Indeed, since the majority of these deals are stock swaps, it is often hard to determine the underlying value of the transactions. “Part of the appeal is that the companies doing the acquiring have very high stock prices,” said Brian Goodstadt, equity analyst at Standard & Poor’s. “Therefore, they don’t have to pay cash.”
Valuations Out of Whack
By some accounts, market analysts are coming up with elaborate justifications for today’s valuations. There are others, however, that cannot believe what they are seeing and attribute the activity to a vast amount of investment dollars chasing a small number of exciting new companies.
i2, for example, is an excellent company whose software is used for supply chain management. The company’s revenues have been zooming — the firm grew from about $17 million in 1994 to $571 million last year.
Additionally, i2 is not a money loser. Net income was $30.1 million or 36 cents per share. Had the Internet and B2B not existed, i2 would be commanding a premium of somewhere in the range of 30 to 50 times earnings.

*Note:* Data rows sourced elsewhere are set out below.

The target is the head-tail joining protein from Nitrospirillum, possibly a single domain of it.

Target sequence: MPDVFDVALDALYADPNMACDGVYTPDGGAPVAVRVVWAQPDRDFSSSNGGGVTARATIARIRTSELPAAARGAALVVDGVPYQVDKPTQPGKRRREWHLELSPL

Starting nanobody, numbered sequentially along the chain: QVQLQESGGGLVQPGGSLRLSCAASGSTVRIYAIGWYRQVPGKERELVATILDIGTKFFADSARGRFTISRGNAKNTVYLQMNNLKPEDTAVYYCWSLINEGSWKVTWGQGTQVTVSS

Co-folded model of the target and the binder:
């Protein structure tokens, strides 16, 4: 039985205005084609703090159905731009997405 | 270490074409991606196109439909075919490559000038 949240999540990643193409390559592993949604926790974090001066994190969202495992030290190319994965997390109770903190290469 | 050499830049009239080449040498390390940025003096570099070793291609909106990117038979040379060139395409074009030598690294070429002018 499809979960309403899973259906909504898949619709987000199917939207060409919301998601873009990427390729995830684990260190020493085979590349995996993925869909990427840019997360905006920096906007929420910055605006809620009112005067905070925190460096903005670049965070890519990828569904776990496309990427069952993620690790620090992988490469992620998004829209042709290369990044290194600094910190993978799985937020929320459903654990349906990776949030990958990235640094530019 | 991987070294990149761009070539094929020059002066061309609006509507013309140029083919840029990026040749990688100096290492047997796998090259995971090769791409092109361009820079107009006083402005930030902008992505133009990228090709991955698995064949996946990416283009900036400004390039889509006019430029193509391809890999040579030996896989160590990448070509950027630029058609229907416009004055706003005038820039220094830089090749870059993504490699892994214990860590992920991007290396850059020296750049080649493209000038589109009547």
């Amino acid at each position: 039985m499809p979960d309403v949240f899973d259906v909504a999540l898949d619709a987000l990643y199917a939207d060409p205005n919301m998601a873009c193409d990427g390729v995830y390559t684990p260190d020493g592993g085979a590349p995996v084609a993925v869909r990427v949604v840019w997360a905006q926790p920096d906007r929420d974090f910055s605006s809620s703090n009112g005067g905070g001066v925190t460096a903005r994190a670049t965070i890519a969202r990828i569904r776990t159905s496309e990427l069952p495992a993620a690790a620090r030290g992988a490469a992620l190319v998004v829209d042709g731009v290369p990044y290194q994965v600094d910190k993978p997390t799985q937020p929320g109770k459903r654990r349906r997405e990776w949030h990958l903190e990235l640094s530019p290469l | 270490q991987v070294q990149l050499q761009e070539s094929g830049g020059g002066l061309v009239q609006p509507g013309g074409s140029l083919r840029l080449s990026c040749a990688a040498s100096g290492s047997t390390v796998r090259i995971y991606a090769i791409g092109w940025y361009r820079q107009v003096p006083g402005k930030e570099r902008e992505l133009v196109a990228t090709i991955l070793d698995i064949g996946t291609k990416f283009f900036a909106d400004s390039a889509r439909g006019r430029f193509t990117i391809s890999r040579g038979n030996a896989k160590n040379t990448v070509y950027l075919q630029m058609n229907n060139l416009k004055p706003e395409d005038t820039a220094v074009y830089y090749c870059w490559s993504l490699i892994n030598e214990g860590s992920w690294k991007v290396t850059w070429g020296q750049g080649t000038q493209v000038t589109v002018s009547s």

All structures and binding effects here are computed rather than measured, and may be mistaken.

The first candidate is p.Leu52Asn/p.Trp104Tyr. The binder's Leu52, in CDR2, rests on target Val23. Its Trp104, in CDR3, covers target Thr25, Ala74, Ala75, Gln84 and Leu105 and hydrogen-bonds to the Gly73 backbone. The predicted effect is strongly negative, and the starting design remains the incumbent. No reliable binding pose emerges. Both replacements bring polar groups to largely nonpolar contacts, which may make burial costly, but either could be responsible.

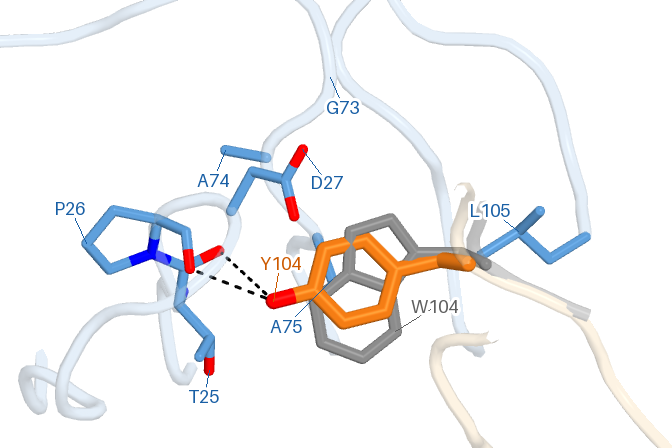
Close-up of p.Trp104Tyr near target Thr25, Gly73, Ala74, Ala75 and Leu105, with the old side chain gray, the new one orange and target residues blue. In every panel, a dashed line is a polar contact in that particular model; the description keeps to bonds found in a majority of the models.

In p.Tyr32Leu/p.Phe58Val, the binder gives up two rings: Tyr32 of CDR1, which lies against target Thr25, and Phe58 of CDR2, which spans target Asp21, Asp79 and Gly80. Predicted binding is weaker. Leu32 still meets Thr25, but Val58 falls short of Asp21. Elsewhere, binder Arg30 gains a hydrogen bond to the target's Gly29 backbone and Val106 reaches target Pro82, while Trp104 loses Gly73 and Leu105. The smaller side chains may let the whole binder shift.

As a darling of the Internet world, i2 now has a valuation of 463 times earnings. If it grows to $2 billion in size in five years and earns $150 million to deliver investors $2 per share, the company will still have a multiple of 75 per share at its present price.
Looked at another way, when i2 matures as a corporation — so that it is growing at about five percent per year and deserves a valuation like the Tribune Co. — it will have to be a $30 billion company generating about $3 billion in earnings to support its present stock price.
“I do think some valuations have gotten ahead of themselves,” said Goodstadt, who has a “hold” recommendation on i2. Still, he said, the 35 percent premium i2 paid for Aspect is “reasonable” in light of the company’s strong prospects. “If you look at all the estimates for e-commerce, they’re skyrocketing,” he said. “It will be a several trillion-dollar market in a few years. The potential is huge, and the gross is huge.”
Will E-Commerce Firms Make Money?
While the market for buying products via e-commerce will undoubtedly be huge, it is not at all clear how e-commerce firms will benefit. Online purchasing, for example, is not going to create new buying. It is going to streamline what is already being purchased.
Furthermore, competition will drive down fees charged by these so-called B2B e-marketplaces, so that it is far from clear what percentage of the purchasing dollars will end up in the pockets of companies who enable these transactions.
In the last 20 years, services like EDI and facsimile have come into being to handle the trillions of dollars that are now being spent on B2B purchasing. However, how much of those purchasing dollars have flowed to the EDI and fax companies?
Ultimately, the bottom line is that we now have e-commerce companies selling for incredible stock multiples that have gone well beyond the historical bellwethers used to evaluate operating companies. While many analysts claim that the prices are justified, there are others who cannot understand why they fail to see that the emperor is wearing no clothes.